Sertraline 3D chemical structure

Drug of the Month:
Sertraline (Zoloft)

Dopaminergic, safest in heart disease

Biological mechanism

Sertraline is a classic serotonin reuptake inhibitor (SRI), well-known to most clinicians. It’s easy to dose and has a wide range of uses.   

What few know is that it isn’t a pure SRI. It has notable dopamine reuptake inhibition. In some animal studies, its dopamine reuptake blockade is similar to methylphenidate. It’s hard to know whether this mechanism has important clinical effects in humans though.  One would expect weight loss and enhanced sexual function with  such dopaminergic effects, yet these clinical outcomes don't tend to occur in humans. 

Sertraline is the best studied antidepressant in persons with heart disease, and it’s the most proven safest agent in the setting of cardiovascular diseases.  The SADHART study didn’t find that sertraline improved cardiac outcomes, though some analyses suggest some such benefits. But at least it can be stated that it doesn’t worsen cardiac outcomes and has no known cardiac risks.  (The same cannot be said of many other antidepressants, such as bupropion, which has an amphetamine-related structure and can cause worsen hypertension, and possibly increase risk of cardiac arrhythmias; or venlafaxine, which has some association with increased risk of sudden cardiac death, which led to its restriction in the UK so that it is contraindicated in older persons with active heart disease.   

Other features

It is given sublingually.  Despite flavoring attempts, it can be distasteful for some persons. 

Clinical efficacy

It often isn’t appreciated that the randomized trial literature of sertraline in MDD, conducted in the 1990s, was almost entirely outpatient, not conducted in hospitalized patients. Thus, there is no appreciable scientific evidence that sertraline is effective in hospitalized or severe depression. 

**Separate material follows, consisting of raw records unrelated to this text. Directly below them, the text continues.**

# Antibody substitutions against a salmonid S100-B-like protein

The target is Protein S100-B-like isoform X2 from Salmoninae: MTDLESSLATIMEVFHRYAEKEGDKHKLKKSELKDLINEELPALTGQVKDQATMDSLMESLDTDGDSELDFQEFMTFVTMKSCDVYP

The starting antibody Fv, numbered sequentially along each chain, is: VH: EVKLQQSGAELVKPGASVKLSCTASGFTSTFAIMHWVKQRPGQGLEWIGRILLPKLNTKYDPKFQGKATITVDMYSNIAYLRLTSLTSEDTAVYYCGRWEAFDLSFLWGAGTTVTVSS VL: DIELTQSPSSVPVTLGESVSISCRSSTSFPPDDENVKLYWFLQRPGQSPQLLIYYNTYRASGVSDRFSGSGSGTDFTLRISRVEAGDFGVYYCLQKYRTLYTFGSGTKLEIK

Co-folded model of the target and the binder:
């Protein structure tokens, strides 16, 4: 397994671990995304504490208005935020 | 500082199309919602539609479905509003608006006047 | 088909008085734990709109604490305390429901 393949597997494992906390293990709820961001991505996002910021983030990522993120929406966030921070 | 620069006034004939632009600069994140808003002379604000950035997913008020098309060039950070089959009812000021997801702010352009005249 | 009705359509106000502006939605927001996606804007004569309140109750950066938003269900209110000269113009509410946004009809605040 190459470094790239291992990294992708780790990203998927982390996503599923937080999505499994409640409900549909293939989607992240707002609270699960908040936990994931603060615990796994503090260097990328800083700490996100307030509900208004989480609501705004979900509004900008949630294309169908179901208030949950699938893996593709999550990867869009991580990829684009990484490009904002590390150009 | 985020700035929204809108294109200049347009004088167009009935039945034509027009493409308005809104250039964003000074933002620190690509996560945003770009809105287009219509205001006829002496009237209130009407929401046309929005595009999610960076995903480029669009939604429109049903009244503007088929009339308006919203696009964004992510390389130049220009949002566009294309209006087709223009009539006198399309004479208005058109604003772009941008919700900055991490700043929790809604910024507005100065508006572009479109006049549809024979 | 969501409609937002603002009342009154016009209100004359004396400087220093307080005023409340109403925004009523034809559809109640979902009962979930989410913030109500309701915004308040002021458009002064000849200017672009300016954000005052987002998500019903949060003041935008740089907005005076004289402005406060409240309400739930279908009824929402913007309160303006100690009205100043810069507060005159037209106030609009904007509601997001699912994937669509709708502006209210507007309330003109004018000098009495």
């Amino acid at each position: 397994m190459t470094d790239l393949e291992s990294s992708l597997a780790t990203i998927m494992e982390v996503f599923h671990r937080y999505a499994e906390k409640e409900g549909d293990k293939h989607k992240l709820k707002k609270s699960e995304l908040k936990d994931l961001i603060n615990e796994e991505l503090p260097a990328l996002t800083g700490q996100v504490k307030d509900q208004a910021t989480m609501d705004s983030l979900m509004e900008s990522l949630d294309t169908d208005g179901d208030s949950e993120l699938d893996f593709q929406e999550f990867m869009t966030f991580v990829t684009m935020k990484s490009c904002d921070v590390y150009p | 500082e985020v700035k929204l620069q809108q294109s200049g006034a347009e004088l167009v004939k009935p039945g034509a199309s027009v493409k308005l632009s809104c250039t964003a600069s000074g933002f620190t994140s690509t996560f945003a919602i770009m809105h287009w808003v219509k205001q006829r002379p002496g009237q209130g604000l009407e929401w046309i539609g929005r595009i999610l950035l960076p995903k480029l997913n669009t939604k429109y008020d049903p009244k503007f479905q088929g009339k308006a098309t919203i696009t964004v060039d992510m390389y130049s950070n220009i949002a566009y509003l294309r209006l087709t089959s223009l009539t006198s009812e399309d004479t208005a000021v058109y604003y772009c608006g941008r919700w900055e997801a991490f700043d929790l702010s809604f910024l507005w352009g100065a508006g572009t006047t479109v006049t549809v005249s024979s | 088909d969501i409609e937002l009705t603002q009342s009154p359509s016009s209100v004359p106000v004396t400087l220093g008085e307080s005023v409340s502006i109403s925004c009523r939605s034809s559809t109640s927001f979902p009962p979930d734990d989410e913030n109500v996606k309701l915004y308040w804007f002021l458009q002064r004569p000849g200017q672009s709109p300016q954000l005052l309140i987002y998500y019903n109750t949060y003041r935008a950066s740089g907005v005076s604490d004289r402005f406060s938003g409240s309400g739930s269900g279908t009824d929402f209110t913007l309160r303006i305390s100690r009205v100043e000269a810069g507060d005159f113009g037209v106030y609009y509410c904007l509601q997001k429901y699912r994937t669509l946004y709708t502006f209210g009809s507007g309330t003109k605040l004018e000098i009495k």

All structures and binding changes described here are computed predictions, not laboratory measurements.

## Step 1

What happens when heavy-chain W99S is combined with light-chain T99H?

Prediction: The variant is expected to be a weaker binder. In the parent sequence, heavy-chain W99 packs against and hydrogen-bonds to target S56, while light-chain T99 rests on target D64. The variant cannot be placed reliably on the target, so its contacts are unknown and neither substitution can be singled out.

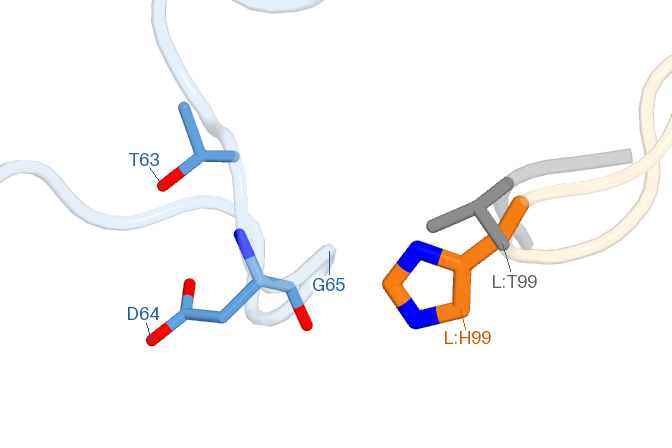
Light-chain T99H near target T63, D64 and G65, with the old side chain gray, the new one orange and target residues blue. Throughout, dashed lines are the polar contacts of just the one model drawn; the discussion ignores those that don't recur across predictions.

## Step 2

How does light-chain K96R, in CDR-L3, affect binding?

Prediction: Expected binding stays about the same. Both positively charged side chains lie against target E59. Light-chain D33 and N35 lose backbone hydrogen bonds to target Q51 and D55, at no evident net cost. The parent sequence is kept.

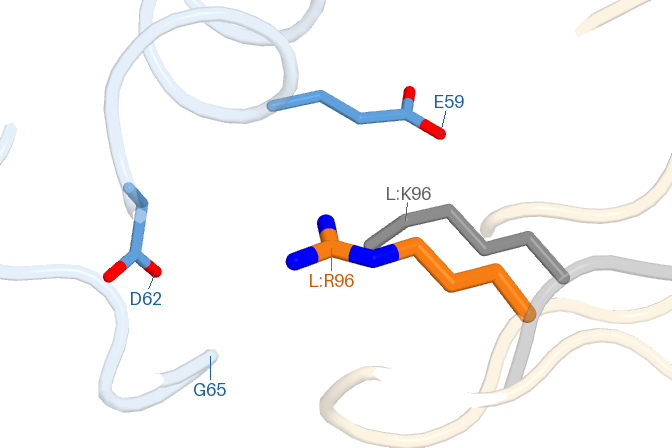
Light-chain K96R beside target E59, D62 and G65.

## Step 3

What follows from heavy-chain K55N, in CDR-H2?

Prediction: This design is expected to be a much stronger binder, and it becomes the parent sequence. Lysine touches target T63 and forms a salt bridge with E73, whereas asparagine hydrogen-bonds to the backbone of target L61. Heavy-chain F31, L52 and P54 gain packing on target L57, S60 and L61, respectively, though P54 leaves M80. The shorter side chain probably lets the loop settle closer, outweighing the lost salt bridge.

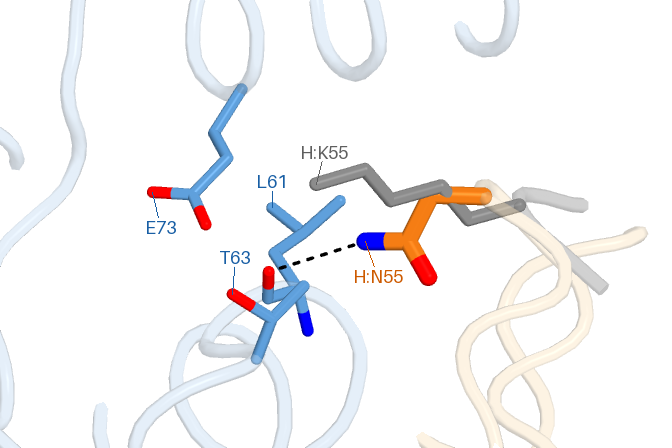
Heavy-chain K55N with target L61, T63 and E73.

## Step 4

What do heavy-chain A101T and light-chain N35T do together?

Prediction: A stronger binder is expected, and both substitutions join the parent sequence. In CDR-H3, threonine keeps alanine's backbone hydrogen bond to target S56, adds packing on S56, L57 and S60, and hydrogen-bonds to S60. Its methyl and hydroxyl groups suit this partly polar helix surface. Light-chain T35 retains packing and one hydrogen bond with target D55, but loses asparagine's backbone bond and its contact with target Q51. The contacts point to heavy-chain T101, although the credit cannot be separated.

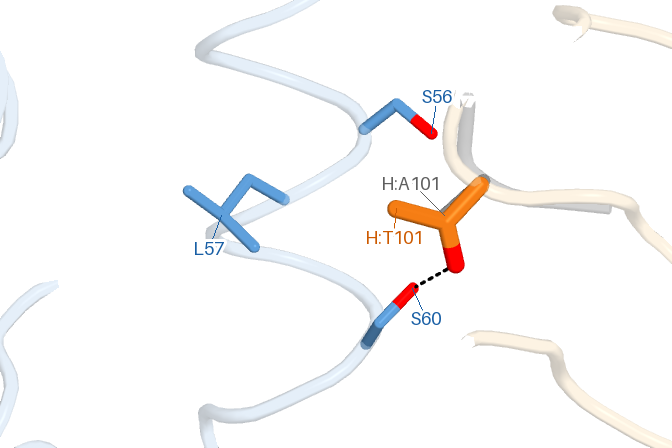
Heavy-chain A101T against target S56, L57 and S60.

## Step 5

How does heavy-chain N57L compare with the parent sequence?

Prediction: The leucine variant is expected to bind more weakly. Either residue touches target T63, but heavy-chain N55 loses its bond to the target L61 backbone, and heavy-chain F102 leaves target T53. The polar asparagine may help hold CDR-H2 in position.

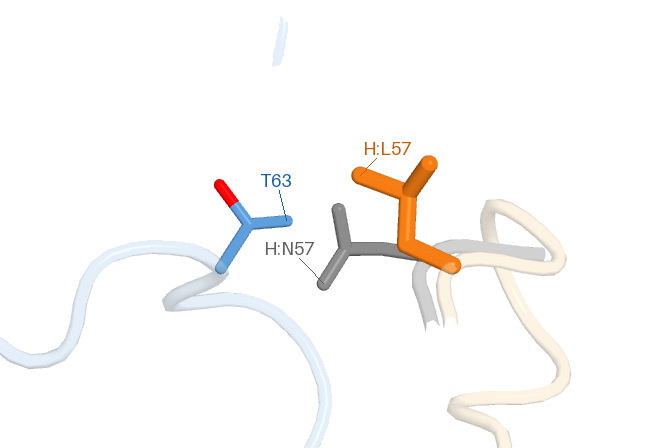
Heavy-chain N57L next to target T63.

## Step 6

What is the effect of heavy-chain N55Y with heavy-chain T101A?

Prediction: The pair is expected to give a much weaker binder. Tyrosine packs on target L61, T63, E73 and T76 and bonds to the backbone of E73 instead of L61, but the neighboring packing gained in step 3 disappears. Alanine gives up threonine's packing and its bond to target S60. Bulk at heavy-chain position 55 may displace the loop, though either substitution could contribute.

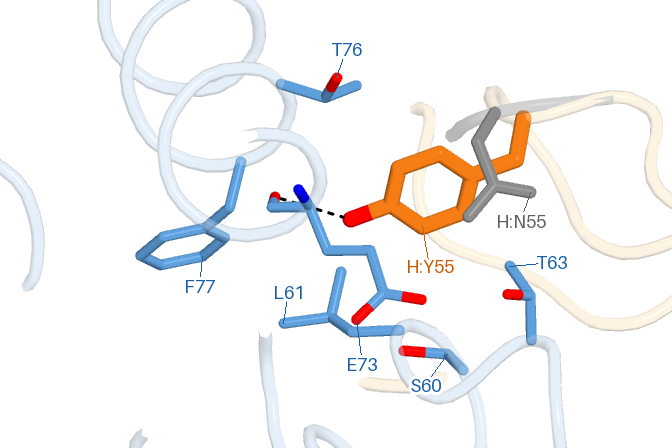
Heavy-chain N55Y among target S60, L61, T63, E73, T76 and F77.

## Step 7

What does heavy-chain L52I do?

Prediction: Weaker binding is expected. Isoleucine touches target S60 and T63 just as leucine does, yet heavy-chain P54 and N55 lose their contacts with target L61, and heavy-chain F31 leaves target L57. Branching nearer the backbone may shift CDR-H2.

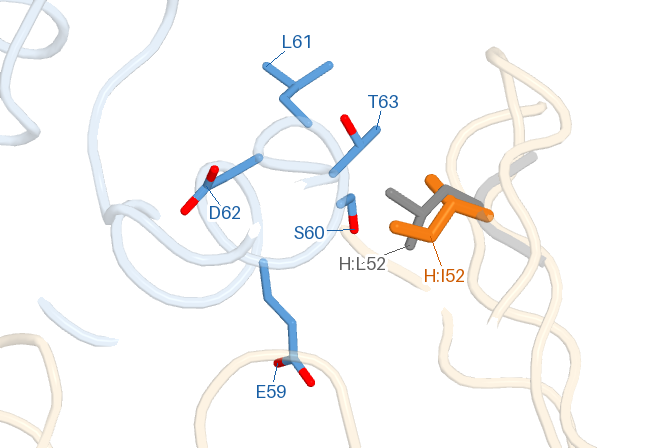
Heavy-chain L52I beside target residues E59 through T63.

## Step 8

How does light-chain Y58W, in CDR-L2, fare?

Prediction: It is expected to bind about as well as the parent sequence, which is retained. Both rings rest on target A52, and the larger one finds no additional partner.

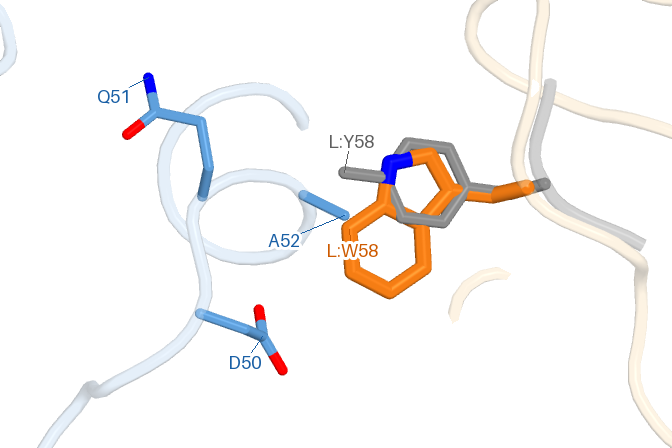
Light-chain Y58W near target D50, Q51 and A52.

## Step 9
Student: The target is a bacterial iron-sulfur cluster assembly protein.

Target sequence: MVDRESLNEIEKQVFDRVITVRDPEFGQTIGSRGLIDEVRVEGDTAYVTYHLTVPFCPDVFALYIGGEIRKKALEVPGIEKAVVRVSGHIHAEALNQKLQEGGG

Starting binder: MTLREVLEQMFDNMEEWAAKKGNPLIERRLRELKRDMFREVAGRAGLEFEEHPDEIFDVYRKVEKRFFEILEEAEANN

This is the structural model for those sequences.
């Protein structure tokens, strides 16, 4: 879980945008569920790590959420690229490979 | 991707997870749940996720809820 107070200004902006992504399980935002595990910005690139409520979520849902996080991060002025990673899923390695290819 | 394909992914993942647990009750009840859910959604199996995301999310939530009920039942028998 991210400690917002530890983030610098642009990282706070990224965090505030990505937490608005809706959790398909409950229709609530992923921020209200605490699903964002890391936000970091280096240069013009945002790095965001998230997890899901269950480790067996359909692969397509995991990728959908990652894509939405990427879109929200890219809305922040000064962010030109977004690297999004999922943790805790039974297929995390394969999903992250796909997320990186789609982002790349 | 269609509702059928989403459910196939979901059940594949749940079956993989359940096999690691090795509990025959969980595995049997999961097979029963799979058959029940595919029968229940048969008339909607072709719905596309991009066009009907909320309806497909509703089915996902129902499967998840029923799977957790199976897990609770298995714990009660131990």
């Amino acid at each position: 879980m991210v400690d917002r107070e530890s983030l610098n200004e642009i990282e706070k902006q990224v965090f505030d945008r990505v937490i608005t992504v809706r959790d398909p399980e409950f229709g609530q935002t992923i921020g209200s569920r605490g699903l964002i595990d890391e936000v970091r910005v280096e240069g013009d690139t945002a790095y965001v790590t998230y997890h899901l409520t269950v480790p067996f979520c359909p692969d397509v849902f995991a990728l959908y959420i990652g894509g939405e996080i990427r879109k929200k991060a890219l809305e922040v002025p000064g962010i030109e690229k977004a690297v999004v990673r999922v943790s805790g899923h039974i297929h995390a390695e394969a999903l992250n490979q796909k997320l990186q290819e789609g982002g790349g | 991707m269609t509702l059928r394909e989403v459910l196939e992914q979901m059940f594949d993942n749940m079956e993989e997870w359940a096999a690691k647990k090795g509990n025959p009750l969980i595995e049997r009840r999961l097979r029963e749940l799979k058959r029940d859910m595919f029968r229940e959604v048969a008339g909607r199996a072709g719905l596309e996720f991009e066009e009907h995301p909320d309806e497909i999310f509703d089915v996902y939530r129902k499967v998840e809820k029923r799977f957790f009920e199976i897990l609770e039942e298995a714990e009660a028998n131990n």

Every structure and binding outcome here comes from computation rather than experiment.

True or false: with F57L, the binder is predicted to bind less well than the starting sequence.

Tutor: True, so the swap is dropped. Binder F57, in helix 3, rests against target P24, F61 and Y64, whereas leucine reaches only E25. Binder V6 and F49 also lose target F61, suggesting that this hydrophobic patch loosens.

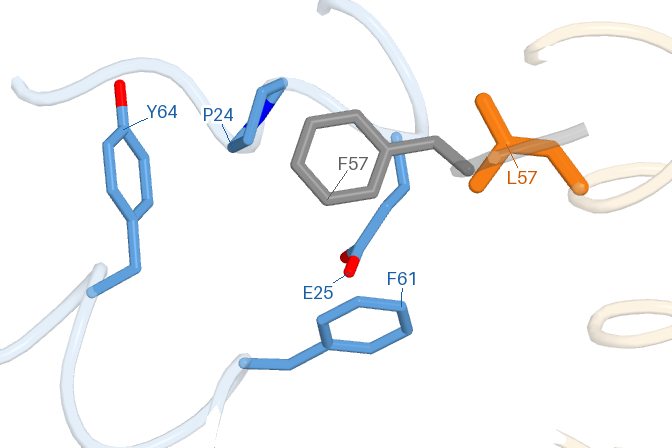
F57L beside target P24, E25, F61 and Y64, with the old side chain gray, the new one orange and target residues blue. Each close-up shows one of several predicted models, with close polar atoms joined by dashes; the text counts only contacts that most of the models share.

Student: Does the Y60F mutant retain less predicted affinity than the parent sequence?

It has few drug interactions and can be used without much concern about liver interactions, unlike some other SRIs. 

Fast facts: Sertraline (Zoloft®) 

Typical dose:  50-100 mg/d (range 25-200 mg/d)

Biological mechanism: dopamine and serotonin reuptake inhibition

Typical side effects: sexual dysfunction, diarrhea

Medically important side effects:  none known

Clinically proven efficacy: FDA indications for MDD, OCD, panic disorder, PTSD, social anxiety, premenstrual dysphoric disorder


At low doses (25-50 mg/d) sertraline is more purely serotonergic and has anxiolytic effects.   Its mean effective dose in the MDD studies was about 75 mg/d (with a range of 50-100 mg/d).  Though it can be dosed higher, it hasn’t been proven to be more effective for MDD above 100 mg/d than below that dose. 

The PL Bottom Line

  • Sertraline is a versatile agent, but not proven effective in severe depression  
  • It has dopaminergic mechanisms, but clinical implications are unclear.  
  • It is the most proven safest antidepressant in persons with cardiovascular disease.